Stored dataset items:
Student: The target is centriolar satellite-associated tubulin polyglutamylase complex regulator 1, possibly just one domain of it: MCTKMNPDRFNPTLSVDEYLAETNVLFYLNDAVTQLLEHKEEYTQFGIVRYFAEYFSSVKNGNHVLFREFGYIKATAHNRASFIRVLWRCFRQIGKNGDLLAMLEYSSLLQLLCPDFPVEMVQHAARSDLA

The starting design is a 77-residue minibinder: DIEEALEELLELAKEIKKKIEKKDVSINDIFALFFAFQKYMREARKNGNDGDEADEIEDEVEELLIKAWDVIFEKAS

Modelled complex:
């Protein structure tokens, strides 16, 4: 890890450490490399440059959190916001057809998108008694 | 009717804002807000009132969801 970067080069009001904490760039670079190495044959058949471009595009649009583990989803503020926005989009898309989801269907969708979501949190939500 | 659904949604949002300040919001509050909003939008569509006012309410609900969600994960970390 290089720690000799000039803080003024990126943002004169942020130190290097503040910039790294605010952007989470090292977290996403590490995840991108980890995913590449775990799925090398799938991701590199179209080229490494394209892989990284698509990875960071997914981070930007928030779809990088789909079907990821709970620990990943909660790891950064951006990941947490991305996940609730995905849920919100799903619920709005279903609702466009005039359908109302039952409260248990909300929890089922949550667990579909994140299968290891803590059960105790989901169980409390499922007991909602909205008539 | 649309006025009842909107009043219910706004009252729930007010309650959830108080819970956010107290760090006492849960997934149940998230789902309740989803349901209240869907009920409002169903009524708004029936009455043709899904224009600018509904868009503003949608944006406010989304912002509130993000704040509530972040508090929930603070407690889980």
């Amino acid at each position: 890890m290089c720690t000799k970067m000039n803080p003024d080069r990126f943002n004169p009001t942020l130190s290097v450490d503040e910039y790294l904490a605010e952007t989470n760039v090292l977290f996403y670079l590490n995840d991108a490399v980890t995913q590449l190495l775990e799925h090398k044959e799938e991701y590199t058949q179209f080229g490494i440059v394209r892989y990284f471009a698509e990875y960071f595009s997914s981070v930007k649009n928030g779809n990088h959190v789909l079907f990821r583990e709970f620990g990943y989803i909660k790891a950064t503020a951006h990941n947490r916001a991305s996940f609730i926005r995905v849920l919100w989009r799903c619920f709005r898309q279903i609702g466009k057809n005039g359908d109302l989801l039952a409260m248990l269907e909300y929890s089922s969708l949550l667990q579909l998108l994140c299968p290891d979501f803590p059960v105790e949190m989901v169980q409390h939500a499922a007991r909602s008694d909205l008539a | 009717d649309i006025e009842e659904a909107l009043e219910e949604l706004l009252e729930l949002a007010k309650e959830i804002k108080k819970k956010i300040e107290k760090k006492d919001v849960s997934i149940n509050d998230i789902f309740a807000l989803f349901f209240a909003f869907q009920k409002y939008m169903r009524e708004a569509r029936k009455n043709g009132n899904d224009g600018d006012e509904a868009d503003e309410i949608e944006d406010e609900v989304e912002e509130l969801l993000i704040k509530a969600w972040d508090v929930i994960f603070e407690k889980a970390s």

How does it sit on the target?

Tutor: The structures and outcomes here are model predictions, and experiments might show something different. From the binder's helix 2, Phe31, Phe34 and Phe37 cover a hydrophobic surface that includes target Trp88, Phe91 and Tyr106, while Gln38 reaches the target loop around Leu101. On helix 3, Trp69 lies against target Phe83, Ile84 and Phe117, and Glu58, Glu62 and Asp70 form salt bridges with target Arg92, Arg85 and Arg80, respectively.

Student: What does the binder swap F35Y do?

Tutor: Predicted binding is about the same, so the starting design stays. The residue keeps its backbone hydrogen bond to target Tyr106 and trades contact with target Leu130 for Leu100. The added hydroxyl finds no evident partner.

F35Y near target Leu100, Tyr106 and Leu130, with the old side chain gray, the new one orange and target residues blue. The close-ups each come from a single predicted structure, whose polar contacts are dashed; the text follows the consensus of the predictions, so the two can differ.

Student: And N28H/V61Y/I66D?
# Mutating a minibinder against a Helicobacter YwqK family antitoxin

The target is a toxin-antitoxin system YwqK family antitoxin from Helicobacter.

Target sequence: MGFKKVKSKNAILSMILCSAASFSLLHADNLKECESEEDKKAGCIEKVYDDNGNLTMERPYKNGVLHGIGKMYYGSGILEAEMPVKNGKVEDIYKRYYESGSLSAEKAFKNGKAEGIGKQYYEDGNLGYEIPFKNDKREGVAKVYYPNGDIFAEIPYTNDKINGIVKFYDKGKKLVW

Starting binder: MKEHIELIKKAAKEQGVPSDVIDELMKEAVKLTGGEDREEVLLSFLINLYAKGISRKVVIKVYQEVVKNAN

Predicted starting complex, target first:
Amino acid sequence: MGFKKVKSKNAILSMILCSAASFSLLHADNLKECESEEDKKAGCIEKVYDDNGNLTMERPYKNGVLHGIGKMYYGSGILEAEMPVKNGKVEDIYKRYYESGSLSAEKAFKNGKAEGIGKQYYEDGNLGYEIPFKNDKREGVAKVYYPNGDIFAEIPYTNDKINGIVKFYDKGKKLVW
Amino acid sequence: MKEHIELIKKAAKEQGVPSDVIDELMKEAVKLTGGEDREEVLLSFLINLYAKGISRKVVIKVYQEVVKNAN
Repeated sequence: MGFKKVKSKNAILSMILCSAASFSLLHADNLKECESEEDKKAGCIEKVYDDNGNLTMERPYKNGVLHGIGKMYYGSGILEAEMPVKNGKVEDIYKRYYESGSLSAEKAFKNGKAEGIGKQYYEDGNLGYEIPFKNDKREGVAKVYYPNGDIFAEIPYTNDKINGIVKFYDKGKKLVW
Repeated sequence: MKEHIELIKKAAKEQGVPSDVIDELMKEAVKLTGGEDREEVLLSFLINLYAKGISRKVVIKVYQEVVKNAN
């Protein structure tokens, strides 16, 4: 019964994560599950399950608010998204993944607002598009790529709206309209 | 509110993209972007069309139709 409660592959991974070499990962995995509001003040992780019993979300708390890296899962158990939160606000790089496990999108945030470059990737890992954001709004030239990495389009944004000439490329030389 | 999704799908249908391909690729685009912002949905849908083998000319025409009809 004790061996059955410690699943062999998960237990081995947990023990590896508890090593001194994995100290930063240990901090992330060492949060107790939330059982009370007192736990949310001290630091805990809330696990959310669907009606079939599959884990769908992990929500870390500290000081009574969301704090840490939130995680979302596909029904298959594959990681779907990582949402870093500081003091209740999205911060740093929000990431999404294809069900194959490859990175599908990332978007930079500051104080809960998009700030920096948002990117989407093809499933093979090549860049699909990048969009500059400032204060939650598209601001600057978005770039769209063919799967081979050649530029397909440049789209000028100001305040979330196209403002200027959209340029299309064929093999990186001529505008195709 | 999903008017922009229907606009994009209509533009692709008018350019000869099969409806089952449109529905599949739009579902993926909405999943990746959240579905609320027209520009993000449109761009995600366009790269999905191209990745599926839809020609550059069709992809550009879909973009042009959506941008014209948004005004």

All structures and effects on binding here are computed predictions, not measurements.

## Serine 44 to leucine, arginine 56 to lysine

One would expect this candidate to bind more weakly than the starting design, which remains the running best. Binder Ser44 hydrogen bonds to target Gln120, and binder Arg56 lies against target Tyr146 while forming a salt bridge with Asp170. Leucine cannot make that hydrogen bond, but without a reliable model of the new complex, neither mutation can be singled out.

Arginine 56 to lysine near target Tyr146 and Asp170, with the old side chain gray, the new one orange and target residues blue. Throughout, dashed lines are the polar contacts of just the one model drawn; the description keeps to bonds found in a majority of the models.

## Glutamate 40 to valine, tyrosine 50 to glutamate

--

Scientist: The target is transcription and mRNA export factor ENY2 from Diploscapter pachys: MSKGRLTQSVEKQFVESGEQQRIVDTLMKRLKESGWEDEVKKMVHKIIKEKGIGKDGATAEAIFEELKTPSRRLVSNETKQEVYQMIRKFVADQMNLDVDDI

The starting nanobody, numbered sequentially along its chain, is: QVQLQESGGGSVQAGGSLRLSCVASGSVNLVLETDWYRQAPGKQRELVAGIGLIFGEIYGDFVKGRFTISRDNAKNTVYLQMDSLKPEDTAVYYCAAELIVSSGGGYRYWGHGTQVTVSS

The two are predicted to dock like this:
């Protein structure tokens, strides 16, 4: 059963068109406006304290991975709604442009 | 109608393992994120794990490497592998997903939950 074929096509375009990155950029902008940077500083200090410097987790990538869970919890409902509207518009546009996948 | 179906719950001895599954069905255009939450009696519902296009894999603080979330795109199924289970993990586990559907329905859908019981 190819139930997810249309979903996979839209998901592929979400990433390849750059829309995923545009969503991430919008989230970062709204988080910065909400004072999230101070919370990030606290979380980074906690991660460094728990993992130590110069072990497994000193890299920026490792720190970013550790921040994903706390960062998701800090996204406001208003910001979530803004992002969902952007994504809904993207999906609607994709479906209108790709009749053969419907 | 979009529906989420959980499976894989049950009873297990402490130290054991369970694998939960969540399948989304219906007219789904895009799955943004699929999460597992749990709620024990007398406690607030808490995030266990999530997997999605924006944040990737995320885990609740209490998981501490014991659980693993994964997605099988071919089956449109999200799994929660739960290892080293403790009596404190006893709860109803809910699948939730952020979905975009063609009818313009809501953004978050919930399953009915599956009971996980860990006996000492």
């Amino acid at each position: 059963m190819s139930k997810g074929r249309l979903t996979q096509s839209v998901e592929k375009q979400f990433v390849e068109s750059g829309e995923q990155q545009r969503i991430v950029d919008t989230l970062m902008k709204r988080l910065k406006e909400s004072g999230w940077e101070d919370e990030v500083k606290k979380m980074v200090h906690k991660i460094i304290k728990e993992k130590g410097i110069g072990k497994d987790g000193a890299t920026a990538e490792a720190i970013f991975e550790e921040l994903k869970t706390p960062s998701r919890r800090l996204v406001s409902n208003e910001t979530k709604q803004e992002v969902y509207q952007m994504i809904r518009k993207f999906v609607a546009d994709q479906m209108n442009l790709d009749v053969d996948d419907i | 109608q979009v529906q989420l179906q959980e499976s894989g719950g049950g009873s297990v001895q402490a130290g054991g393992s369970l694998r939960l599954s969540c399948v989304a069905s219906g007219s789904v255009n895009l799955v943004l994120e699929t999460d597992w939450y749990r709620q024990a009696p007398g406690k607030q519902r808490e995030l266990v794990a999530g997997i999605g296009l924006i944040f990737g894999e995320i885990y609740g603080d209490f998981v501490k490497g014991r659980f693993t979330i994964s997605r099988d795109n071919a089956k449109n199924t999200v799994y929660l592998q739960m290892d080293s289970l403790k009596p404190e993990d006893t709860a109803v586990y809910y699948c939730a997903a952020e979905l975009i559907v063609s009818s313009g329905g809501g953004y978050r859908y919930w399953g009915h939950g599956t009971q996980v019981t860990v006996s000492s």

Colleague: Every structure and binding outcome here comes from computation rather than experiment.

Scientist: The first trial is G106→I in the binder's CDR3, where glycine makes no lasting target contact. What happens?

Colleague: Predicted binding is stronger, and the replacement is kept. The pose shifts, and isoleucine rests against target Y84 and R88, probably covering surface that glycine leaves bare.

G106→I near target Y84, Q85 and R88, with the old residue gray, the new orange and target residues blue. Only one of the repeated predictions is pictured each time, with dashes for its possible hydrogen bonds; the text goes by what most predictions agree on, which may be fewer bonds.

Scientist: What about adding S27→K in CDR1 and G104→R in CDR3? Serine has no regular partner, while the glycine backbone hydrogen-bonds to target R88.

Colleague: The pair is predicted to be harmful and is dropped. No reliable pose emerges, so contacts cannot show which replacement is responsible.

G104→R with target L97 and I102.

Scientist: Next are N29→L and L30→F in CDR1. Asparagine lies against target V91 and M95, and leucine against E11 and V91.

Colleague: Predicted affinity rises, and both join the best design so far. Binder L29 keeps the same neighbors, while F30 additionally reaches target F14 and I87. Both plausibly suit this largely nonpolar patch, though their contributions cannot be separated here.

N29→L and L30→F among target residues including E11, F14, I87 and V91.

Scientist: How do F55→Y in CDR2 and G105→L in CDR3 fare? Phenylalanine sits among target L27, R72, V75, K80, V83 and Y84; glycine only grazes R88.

* * *

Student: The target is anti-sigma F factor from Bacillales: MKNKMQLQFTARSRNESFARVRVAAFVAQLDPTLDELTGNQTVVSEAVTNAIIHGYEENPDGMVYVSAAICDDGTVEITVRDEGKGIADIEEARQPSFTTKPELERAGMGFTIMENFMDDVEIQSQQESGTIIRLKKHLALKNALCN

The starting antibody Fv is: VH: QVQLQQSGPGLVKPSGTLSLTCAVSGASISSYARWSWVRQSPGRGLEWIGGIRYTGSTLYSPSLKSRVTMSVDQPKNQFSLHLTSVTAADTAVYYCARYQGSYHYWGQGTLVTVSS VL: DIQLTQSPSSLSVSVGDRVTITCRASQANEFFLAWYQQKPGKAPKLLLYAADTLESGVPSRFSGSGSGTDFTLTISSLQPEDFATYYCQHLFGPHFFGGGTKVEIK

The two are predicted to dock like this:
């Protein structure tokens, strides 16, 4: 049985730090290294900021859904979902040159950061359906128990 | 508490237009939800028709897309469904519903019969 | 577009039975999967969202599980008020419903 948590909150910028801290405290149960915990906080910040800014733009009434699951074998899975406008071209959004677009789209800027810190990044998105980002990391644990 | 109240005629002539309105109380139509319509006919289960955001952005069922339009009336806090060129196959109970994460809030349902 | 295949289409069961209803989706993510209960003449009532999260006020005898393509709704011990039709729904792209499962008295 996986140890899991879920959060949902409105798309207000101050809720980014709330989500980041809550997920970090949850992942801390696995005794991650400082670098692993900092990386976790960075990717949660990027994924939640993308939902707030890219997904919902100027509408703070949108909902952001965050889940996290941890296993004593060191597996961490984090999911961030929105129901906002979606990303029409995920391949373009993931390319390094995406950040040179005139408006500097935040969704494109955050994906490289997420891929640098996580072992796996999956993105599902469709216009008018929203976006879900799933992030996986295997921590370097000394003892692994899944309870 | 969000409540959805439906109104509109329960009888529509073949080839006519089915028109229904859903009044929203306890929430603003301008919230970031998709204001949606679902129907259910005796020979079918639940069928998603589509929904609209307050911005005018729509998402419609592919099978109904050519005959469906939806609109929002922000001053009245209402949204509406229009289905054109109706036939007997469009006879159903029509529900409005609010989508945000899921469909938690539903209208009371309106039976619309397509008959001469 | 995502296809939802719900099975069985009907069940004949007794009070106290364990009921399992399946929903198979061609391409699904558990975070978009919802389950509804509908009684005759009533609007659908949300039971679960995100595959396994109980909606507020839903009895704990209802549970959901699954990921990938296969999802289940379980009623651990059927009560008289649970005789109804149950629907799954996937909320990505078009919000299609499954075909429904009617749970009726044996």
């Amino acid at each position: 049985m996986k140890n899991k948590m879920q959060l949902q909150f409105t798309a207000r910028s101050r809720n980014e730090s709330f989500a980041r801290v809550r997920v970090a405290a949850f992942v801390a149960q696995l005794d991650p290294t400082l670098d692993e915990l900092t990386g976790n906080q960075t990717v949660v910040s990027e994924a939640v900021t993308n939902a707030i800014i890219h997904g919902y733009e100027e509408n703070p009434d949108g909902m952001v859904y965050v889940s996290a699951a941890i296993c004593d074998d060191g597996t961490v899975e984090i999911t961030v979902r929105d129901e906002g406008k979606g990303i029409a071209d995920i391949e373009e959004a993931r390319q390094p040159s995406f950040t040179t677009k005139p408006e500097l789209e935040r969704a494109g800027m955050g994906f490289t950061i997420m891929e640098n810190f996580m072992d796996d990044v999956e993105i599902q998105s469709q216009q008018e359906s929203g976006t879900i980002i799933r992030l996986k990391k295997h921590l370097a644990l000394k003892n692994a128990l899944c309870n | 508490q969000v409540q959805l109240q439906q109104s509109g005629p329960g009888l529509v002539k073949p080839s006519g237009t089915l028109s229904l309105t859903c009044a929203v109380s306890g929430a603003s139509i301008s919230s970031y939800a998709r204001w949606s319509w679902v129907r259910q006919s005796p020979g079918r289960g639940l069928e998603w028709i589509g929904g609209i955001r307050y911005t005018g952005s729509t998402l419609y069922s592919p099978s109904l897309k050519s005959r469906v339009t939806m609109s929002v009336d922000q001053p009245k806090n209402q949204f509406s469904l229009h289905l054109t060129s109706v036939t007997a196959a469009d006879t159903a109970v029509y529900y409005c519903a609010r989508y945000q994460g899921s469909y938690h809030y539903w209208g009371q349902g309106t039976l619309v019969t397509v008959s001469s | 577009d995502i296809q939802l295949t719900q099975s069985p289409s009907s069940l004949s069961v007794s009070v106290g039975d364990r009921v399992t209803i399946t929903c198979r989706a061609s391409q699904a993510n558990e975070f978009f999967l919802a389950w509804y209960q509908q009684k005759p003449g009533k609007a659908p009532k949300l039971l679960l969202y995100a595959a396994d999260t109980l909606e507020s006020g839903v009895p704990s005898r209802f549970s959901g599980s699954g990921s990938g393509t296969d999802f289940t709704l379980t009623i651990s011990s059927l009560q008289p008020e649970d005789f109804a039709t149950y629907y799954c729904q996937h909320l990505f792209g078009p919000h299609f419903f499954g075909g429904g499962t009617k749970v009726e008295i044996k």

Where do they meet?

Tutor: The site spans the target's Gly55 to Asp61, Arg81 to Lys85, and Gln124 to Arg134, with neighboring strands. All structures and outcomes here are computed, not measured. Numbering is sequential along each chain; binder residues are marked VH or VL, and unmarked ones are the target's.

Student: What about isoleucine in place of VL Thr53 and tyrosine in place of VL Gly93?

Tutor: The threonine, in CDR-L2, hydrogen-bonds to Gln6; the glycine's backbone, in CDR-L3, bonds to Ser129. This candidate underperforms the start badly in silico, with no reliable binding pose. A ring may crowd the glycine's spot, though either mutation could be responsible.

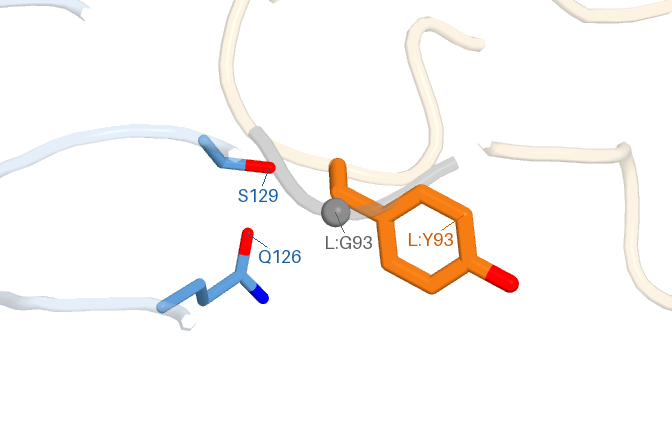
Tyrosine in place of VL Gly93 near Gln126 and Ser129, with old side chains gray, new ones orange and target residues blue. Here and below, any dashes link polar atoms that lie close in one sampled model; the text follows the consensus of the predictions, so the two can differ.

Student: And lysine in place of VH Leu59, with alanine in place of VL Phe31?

● **What is needed**: Going through the records above, count the lines that hold "text" and answer with the count alone.

● **Result**: 3